WHAT THE TASK REQUIRES: Look in the listing below for the line that has "None of these", then return it and each following line up to and including the one with "L:Tyr92Lys and L:Leu94Ala near", exactly and without pictures.

··· DATA SHOWN

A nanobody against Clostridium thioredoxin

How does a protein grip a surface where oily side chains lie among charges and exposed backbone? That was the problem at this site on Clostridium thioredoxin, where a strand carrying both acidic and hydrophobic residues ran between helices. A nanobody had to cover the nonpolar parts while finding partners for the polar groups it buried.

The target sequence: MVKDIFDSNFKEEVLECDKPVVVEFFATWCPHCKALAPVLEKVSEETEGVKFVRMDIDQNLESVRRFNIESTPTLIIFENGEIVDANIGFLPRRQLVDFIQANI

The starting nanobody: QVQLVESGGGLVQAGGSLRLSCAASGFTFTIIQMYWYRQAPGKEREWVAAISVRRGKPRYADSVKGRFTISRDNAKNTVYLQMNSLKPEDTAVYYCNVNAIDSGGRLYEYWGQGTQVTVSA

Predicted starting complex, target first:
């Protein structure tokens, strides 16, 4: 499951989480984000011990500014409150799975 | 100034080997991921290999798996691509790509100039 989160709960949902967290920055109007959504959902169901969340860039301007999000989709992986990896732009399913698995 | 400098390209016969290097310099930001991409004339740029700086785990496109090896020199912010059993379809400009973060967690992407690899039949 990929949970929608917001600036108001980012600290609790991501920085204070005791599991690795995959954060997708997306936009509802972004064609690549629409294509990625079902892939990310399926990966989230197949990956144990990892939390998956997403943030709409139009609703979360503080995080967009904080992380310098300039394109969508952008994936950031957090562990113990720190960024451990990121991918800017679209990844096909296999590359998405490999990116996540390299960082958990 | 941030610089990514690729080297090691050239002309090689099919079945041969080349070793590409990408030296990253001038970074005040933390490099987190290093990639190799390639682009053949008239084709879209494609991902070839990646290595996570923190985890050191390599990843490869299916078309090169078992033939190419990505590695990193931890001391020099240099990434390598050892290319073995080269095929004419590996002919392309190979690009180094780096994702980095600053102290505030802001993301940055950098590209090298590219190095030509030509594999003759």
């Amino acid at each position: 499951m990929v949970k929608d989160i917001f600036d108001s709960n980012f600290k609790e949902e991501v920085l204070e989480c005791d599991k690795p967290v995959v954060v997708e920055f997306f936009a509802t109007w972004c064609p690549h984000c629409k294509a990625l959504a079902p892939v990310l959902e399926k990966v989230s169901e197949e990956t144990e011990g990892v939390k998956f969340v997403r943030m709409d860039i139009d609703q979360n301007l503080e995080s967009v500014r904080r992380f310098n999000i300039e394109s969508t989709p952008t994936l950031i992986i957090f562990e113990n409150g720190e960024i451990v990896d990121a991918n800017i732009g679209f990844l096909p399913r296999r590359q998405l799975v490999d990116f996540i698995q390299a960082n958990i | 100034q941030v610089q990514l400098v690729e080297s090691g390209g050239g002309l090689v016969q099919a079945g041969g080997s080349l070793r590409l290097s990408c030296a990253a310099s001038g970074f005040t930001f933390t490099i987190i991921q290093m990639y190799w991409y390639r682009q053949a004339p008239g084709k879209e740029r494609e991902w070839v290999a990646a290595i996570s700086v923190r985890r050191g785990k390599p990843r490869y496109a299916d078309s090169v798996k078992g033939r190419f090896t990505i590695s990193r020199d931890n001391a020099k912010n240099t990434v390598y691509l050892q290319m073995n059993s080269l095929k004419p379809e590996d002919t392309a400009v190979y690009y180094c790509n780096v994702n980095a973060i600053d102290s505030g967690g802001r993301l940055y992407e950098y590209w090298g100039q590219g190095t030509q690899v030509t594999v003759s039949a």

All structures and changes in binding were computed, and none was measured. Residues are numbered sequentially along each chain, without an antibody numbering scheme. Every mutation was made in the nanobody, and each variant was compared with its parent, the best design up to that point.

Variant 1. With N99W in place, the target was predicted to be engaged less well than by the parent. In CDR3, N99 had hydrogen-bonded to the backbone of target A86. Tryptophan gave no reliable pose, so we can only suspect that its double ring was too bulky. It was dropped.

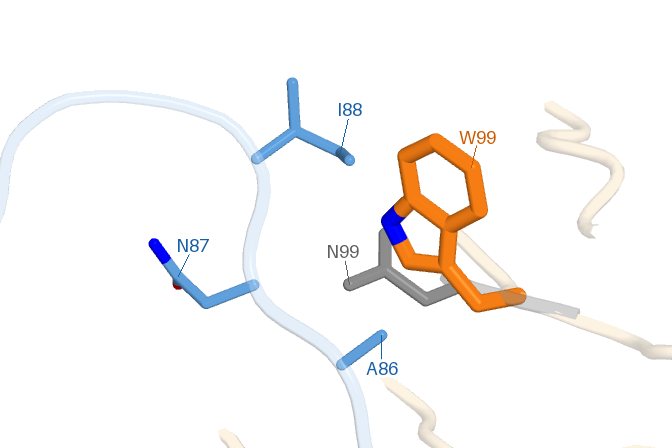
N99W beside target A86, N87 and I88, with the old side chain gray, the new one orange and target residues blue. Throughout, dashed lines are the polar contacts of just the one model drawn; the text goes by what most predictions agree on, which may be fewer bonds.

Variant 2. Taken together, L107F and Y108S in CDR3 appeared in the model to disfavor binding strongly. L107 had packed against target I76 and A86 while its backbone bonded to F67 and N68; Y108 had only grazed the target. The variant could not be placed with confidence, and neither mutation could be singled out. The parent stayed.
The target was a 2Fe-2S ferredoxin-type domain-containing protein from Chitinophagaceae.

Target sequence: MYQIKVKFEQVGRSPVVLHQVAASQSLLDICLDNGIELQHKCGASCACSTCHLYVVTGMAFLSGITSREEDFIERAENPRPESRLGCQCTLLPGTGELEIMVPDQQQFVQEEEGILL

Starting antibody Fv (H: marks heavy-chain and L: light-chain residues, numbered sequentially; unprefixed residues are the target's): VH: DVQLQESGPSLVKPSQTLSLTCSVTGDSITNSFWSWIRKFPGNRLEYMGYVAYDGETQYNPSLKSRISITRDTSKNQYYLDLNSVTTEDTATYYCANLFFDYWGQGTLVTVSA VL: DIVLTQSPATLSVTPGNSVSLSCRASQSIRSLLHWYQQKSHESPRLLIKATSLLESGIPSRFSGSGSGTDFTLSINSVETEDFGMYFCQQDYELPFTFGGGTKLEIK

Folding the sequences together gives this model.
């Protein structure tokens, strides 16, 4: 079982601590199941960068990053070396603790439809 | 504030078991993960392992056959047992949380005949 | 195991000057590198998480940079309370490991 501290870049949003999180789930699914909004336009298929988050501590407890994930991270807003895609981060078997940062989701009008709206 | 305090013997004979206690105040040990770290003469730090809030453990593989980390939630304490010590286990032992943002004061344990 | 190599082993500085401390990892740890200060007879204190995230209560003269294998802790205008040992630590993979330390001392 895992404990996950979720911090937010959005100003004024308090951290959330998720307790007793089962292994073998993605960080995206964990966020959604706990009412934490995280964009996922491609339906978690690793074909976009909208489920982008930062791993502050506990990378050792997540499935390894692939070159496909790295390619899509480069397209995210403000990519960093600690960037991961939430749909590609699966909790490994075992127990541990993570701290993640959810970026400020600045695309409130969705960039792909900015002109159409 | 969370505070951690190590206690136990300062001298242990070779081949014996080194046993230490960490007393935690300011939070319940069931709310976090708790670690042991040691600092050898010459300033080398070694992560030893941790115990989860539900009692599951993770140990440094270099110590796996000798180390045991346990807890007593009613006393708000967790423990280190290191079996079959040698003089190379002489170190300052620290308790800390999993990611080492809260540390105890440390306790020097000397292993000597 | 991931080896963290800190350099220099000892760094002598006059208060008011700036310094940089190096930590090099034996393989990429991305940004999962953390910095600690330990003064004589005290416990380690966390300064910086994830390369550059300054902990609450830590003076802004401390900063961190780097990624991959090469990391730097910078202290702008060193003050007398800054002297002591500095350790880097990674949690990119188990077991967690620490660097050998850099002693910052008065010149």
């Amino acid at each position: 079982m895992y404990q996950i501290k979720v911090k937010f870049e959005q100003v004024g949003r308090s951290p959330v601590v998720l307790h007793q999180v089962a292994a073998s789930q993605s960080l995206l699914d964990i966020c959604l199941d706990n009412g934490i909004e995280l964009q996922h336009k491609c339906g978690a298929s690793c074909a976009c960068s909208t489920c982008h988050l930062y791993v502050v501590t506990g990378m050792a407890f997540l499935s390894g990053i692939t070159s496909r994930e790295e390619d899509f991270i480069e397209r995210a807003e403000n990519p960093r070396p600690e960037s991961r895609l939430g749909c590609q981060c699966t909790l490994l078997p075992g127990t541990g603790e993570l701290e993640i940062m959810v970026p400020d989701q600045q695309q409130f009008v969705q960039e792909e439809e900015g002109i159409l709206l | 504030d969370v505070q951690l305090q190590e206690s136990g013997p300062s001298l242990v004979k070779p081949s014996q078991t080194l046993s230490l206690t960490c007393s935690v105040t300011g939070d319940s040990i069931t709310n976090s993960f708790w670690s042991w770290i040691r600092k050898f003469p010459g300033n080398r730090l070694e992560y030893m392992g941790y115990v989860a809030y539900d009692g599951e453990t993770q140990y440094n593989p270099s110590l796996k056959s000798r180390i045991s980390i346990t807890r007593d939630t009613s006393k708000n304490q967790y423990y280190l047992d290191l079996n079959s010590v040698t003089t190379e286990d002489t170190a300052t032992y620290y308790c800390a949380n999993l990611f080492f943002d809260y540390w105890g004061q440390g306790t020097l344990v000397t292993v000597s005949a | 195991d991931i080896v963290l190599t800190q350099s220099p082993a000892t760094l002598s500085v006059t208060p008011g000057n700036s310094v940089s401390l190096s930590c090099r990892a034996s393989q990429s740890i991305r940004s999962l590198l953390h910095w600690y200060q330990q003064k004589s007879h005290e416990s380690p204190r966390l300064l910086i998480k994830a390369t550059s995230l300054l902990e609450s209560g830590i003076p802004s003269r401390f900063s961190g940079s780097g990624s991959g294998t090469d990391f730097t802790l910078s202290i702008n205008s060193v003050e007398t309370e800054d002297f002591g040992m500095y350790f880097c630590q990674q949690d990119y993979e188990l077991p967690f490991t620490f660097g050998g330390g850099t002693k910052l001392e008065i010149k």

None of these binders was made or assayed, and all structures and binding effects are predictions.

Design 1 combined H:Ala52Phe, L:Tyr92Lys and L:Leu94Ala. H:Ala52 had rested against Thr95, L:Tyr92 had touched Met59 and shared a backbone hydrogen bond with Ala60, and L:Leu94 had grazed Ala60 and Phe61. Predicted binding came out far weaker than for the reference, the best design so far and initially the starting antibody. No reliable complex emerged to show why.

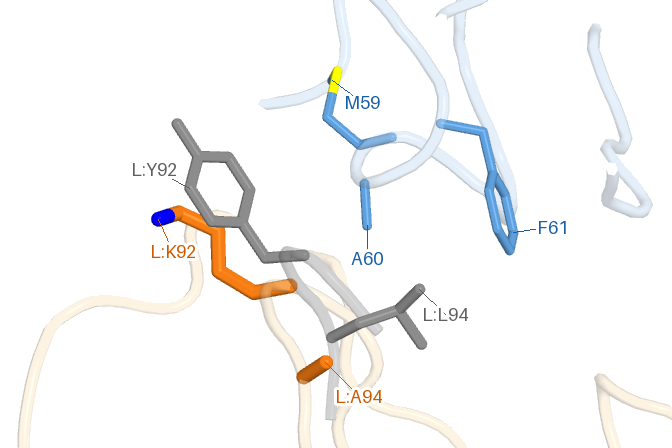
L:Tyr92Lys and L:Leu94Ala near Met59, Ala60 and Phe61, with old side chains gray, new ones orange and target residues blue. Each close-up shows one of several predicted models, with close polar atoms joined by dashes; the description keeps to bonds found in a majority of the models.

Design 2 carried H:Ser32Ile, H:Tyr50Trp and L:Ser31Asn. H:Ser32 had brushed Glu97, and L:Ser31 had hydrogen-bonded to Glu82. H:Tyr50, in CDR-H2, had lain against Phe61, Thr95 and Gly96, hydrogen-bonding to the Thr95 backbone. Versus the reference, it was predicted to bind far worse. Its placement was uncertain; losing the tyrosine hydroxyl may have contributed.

······

SOLUTION:
None of these binders was made or assayed, and all structures and binding effects are predictions.

Design 1 combined H:Ala52Phe, L:Tyr92Lys and L:Leu94Ala. H:Ala52 had rested against Thr95, L:Tyr92 had touched Met59 and shared a backbone hydrogen bond with Ala60, and L:Leu94 had grazed Ala60 and Phe61. Predicted binding came out far weaker than for the reference, the best design so far and initially the starting antibody. No reliable complex emerged to show why.

L:Tyr92Lys and L:Leu94Ala near Met59, Ala60 and Phe61, with old side chains gray, new ones orange and target residues blue. Each close-up shows one of several predicted models, with close polar atoms joined by dashes; the description keeps to bonds found in a majority of the models.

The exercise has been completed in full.